I wish I could be at PGWest

with 6 comments

I wish I could go to PGWest this year. A lot of great work has been done on PostgreSQL in the last year and a half. There’s a new release with built-in replication, and there are in-place upgrades. That solves two of what I think are its three biggest shortcomings in many large-scale database deployments. (Lack of index-only queries is the third shortcoming.)
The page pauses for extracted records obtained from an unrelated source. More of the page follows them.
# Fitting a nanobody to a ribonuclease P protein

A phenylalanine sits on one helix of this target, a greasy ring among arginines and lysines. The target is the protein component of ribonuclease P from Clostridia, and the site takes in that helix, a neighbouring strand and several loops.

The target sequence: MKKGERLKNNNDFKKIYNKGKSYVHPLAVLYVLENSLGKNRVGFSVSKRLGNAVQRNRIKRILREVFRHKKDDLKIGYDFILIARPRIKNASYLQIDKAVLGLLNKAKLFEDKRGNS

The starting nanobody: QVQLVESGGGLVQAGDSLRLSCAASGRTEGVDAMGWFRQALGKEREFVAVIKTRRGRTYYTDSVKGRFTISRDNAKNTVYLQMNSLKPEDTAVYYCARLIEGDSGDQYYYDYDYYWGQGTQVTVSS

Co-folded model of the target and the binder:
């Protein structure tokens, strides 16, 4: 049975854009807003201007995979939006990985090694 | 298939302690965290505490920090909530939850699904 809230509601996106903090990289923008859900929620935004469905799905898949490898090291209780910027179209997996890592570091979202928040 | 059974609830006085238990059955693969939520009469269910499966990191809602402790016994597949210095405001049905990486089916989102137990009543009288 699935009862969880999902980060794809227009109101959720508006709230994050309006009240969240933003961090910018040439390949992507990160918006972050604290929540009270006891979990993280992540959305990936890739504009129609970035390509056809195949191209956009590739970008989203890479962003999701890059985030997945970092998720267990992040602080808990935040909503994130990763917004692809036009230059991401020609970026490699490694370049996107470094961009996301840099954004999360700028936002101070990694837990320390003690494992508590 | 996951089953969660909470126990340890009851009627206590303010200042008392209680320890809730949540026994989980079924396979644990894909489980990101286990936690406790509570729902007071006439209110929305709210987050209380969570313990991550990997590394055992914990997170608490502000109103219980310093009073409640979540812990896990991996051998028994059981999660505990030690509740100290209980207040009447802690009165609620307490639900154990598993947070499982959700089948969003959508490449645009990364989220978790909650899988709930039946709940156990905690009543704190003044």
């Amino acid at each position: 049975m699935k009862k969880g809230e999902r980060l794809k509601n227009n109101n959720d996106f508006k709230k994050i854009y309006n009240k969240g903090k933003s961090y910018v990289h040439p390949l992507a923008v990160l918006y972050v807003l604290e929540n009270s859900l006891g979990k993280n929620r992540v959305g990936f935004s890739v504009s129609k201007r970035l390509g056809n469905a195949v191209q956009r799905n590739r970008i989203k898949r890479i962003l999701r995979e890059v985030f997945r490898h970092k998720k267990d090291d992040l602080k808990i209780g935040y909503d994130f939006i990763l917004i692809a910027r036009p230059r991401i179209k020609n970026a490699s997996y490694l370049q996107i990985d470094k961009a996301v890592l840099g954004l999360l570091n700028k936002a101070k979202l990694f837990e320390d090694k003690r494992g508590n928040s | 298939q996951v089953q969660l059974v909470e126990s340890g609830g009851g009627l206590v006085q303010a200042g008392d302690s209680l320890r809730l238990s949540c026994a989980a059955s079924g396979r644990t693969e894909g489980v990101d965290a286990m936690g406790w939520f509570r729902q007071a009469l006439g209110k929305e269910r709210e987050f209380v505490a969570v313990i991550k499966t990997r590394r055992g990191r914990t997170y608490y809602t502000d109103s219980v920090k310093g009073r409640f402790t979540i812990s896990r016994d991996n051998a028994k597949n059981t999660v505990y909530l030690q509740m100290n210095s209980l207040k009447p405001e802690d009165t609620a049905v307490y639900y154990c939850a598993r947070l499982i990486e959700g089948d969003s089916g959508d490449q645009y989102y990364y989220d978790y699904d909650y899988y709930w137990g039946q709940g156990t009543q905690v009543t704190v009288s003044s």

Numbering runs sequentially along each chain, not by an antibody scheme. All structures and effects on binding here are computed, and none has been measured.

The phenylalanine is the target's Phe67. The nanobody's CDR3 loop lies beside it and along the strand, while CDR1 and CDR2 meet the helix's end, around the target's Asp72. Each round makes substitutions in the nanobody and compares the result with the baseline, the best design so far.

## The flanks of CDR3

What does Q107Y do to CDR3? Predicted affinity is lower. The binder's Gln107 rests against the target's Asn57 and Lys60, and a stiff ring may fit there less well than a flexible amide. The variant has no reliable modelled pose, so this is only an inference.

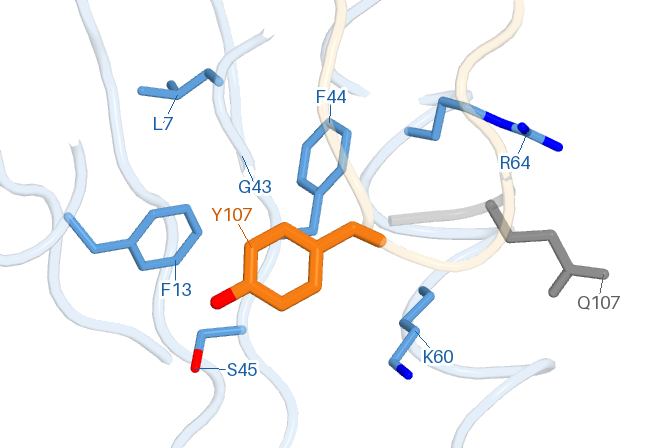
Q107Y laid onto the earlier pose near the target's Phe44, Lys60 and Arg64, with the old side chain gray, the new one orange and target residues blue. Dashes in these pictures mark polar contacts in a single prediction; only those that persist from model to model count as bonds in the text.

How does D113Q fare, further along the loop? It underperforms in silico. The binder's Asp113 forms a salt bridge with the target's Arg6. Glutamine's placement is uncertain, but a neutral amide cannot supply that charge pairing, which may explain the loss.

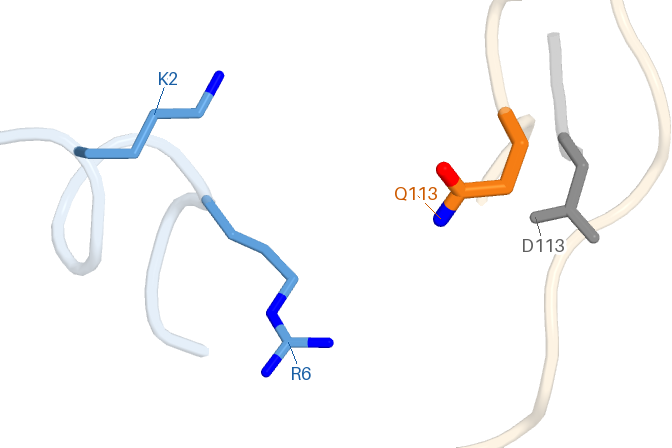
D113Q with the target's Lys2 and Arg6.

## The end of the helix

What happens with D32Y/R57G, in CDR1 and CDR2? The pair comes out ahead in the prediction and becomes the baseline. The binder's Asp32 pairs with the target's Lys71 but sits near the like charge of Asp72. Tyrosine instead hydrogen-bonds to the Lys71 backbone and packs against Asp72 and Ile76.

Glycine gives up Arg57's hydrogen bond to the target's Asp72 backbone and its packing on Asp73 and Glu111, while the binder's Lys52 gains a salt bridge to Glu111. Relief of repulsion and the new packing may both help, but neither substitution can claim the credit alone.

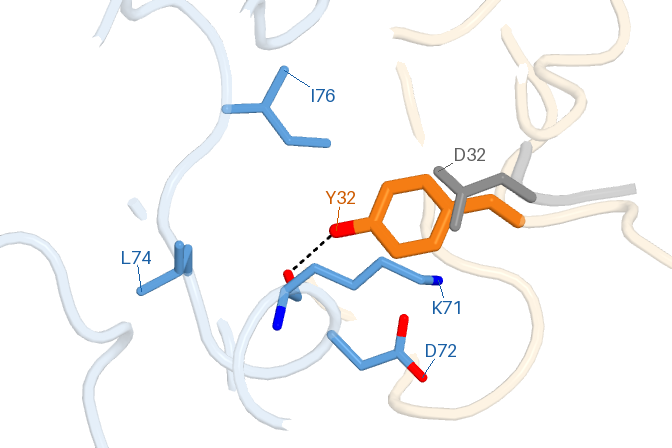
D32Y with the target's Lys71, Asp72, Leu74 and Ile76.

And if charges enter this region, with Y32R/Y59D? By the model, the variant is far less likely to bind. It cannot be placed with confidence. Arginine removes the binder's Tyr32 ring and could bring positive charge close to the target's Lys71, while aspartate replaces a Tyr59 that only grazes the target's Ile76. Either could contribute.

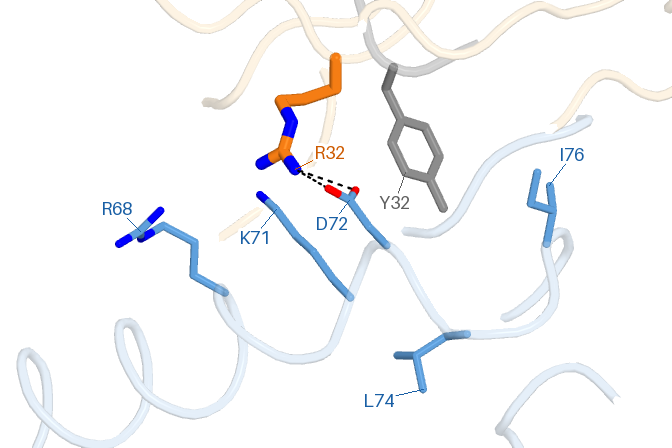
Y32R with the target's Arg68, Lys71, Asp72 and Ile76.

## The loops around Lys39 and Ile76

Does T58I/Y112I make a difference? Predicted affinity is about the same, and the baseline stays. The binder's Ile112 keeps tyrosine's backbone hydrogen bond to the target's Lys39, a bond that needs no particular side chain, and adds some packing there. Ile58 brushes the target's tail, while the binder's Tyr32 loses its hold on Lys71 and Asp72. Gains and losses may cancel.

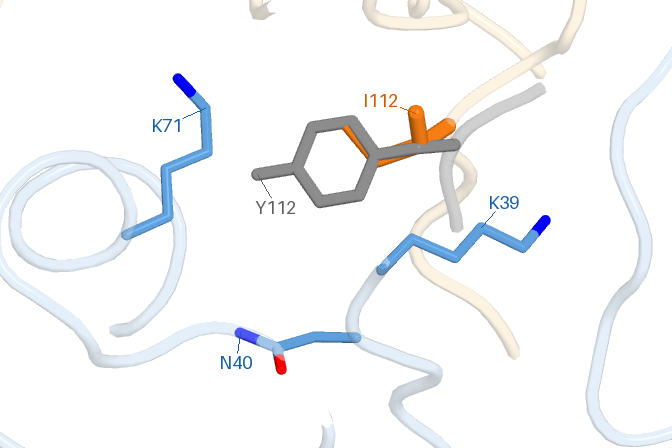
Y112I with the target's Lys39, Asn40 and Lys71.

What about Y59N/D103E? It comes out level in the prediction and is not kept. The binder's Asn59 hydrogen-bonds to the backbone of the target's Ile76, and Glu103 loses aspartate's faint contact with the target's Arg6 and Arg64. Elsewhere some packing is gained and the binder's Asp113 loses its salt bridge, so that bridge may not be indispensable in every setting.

PGWest is the first major conference about Postgres since the 9.0 release, so all the cool stuff is happening there. I encourage MySQL users to go to it as well — there is a lot to learn from PostgreSQL. Just remember to be polite and don’t start, encourage, or tolerate any sniping between MySQL and Postgres fans.

Written by Baron Schwartz

October 19th, 2010 at 7:27 am

Posted in Conferences,PostgreSQL,SQL

Tagged with , ,

6 Responses to 'I wish I could be at PGWest'

Subscribe to comments with RSS

  1. Can you explain more about the issue of lack of index-only queries? If I had a covering index, wouldn’t I get index-only queries?

    Andy

    19 Oct 10 at 12:03 pm

  2. No.

    Xaprb

    19 Oct 10 at 12:32 pm

  3. @Andy: The indexes do not contain visibility information. In order for postgres to confirm that the information found in the index is actually supposed to be visible to the client, it must look up the visibility information in the table first. This can be quite expensive.

    Ryan

    19 Oct 10 at 12:35 pm

  4. @Ryan. Ah thanks for the explanation. I did not know that.

    Andy

    19 Oct 10 at 12:39 pm

  5. @Baron:
    I talked with Bruce Momjian and Josh Berkus at OpenSQL Camp about index only queries. There is evidently a push to have indexes where all tuples are visible be able to perform index only queries. I am sure that has a use case, I just have not run across it.

    Rob Wultsch

    19 Oct 10 at 9:04 pm

  6. Basically, the idea AIUI is to optimize the case where all tuples in the page are known visible, that is, unchanged under any current running transaction. This will allow the lookup back to the heap to check visibility to be skipped, and the data returned directly out of the index. The higher the ratio of reads to writes on a particular page is, the more this optimization pays. Effectively, this will give you covering indexes at the expense of maintaining the visibility bit (which is more complicated than it sounds).